Items from a dataset:
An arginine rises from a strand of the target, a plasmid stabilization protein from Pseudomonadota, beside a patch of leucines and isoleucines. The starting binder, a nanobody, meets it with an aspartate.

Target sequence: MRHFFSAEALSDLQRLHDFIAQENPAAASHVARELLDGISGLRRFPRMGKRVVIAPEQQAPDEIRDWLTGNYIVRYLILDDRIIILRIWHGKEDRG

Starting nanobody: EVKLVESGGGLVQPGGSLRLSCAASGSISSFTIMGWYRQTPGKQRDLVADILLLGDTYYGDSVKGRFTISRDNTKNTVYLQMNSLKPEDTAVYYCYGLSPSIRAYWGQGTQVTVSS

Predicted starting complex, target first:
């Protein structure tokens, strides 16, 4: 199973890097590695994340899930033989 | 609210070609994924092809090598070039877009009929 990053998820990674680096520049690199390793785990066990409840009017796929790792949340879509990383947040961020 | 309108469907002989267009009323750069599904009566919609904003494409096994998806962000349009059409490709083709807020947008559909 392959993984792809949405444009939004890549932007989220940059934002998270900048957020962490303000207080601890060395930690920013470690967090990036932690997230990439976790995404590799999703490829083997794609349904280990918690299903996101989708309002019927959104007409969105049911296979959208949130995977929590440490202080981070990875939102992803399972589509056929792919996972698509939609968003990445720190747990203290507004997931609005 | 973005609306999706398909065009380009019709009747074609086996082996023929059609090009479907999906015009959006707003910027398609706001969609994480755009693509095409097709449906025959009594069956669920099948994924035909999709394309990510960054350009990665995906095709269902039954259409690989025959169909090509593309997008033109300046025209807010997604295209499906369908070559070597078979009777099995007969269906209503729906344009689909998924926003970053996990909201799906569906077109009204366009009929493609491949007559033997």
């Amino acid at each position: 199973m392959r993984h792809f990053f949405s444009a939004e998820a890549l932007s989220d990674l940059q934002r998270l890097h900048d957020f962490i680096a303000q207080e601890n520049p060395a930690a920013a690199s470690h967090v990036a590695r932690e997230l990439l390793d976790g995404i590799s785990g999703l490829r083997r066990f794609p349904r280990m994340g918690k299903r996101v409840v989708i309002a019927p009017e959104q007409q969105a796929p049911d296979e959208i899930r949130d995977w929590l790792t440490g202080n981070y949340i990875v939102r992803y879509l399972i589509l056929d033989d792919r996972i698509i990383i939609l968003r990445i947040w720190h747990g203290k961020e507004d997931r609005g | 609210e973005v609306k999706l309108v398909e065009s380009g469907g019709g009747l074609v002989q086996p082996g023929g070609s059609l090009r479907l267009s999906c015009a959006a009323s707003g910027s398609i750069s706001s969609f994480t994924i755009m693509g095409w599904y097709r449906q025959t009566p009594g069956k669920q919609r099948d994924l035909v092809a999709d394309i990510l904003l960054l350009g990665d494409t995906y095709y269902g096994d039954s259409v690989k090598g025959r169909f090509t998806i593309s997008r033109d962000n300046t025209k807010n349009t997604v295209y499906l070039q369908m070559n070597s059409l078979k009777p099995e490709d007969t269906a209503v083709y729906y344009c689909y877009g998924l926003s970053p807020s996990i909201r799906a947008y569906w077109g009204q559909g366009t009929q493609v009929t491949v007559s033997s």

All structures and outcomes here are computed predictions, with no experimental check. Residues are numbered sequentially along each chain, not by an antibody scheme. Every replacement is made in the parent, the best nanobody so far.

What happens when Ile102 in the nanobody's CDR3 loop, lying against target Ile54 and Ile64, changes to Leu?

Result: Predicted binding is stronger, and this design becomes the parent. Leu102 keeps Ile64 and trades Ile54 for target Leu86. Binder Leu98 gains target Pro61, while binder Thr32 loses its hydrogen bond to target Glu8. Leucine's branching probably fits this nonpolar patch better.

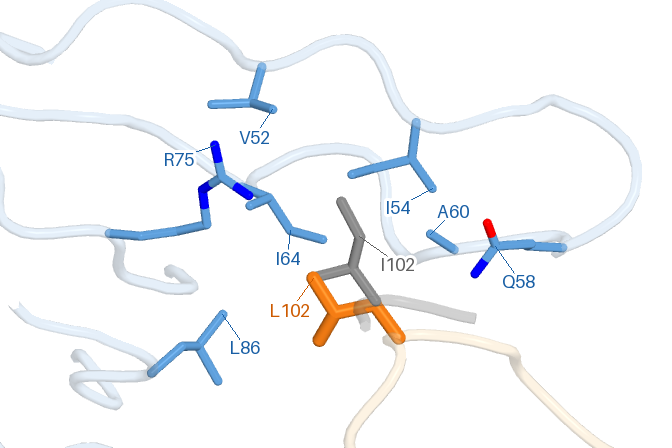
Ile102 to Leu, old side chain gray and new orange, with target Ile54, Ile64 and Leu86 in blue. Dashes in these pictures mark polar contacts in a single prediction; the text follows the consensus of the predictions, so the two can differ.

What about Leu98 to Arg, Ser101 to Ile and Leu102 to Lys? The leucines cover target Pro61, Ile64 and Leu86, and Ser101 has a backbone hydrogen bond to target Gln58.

What you will do:
All lines from the one containing "Ile102 to Leu, old" to the end of the records are to be duplicated exactly, and no other lines are to be given.

Response to this exercise:
Ile102 to Leu, old side chain gray and new orange, with target Ile54, Ile64 and Leu86 in blue. Dashes in these pictures mark polar contacts in a single prediction; the text follows the consensus of the predictions, so the two can differ.

What about Leu98 to Arg, Ser101 to Ile and Leu102 to Lys? The leucines cover target Pro61, Ile64 and Leu86, and Ser101 has a backbone hydrogen bond to target Gln58.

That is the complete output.